Одним словом, как во всём подходе к рассмотрению дела Рапавы, Рухадзе и других, так и в построении речи государственного обвинителя просматривался сложившийся стереотип: разоблачены очередные враги народа, посягнувшие на основы Советского государства. Поэтому обвинительная речь Руденко во многом была похожа на известные речи А.Я. Вышинского по делам «агентов разведок империалистических государств», которыми «являлись троцкистско-зиновьевские и бухаринские убийцы и шпионы». Разумеется, это совсем не означает, что Рапава, Рухадзе и другие подсудимые были невиновны. Они совершили тяжкие преступления, за которые подлежали строгой ответственности.
В заключение государственный обвинитель потребовал Надараю приговорить к длительному сроку лишения свободы, а Рапаву, Рухадзе, Церетели, Хазана, Савицкого, Кримяна и Парамонова расстрелять.
Затем выступили защитники которые в своих речах оспаривали лишь некоторые эпизоды обвинений, вменённых их подзащитным. В то же время они обращали внимание суда на необходимость учёта при вынесении приговора обстановки, сложившейся в 1937–1938 гг. не только в Грузии, но и во всей стране, когда до указанию сверху начался разгул беспримерного беззакония. Обращалось внимание и на роль Берии, который мог потребовать беспрекословного выполнения любого своего распоряжения. Адвокаты указывали, что ответственность за совершенные преступления должны разделить и другие лица, причастные именно к тем преступлениям, которые вменялись в вину подсудимым. В частности, назывались фамилии допрошенных в суде Давлианидзе, Пачулиия Г.А. и других.

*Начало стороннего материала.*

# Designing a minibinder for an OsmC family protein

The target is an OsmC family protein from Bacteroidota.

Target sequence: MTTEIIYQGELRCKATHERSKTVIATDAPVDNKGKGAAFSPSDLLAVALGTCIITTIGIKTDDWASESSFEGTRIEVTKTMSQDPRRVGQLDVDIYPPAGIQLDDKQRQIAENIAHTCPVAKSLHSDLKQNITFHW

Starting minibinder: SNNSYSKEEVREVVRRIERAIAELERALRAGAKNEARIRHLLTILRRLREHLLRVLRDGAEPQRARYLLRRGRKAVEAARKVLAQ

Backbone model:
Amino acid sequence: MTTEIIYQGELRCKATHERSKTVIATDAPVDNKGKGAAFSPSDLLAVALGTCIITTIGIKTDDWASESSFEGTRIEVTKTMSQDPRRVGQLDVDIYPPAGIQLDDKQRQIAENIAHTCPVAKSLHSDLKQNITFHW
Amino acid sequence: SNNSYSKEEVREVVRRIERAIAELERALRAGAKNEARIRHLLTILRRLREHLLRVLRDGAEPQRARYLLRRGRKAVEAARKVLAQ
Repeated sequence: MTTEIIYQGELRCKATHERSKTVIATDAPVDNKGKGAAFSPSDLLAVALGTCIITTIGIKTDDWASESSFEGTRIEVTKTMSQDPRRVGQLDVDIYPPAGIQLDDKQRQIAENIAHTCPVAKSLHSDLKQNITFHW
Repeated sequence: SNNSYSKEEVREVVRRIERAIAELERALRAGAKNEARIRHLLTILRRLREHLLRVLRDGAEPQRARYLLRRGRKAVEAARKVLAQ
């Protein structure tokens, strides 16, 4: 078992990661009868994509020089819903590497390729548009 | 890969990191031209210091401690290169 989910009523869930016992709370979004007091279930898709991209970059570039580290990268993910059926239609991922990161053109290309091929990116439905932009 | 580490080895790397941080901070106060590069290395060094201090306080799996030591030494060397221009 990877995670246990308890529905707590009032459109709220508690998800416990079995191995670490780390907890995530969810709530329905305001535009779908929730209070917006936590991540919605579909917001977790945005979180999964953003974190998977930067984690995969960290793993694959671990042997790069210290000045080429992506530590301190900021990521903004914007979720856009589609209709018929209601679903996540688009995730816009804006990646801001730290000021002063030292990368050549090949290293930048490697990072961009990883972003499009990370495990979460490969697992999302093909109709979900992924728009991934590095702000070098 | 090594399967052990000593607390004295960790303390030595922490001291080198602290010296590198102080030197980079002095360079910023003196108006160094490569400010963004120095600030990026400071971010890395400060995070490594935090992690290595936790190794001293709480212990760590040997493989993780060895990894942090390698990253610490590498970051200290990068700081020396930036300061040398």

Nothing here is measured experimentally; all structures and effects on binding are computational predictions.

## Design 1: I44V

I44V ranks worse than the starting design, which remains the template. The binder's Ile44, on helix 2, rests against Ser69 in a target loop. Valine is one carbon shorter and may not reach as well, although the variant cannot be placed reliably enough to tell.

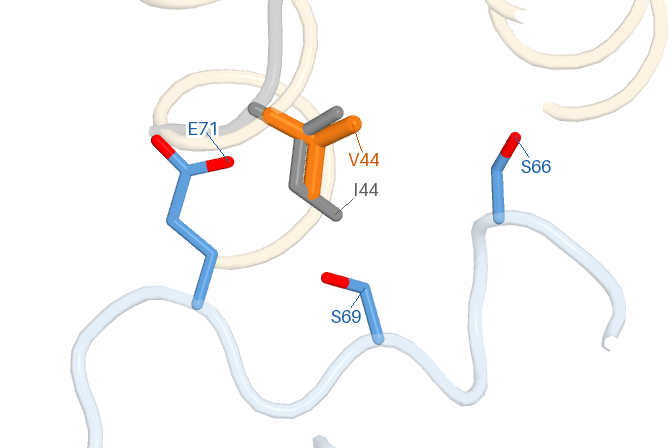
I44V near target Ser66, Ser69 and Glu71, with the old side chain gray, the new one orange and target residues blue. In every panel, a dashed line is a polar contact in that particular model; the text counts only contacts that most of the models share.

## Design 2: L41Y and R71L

Защитники соглашались с тем, что содеянное их подзащитными следует квалифицировать по ст. ст. 58–8 и 58–11 УК РСФСР, но все они решительно возражали против квалификации действий подсудимых также и по ст. 58–1 «б». Обосновывая свою позицию, защитники ссылались на необходимость доказать, что действия подсудимых совершались в ущерб военной мощи СССР, его государственной независимости или неприкосновенности его территории. Об этом могли свидетельствовать шпионаж подсудимых в пользу иностранных государств, выдача военной тайны, переход на сторону врага, бегство или перелёт за границу. Именно при наличии одного из перечисленных условий содеянное могло квалифицироваться как измена Родине. Поскольку подсудимые не совершали указанных действий, утверждали защитники, нет оснований квалифицировать содеянное ими по данной статье.
С этими доводами было трудно не согласиться. Действительно, перечисленных в законе действий, образующих состав преступления, предусмотренный ст. 58–1 «б» УК РСФСР, подсудимые не совершали, а поэтому и не было оснований квалифицировать содеянное ими по данной статье закона. Замечу, что действия осужденных впоследствии других бывших ответственных сотрудников НКВД-МВД-МГБ Грузии, совершивших но существу такие же преступления, что и подсудимые на процессе Рапавы, Рухадзе и других, не квалифицировались как измена Родине. Не квалифицировались их действия и по ст. 58–11 УК РСФСР. Защитники же по делу Рапавы, Рухадзе и других подсудимых на процессе квалификацию действий своих подзащитных не оспаривали, хотя оснований к этому было более чем достаточно. Здесь сказался ситуационный стереотип, владевший в то время не только государственным обвинителем и защитниками, но и судом.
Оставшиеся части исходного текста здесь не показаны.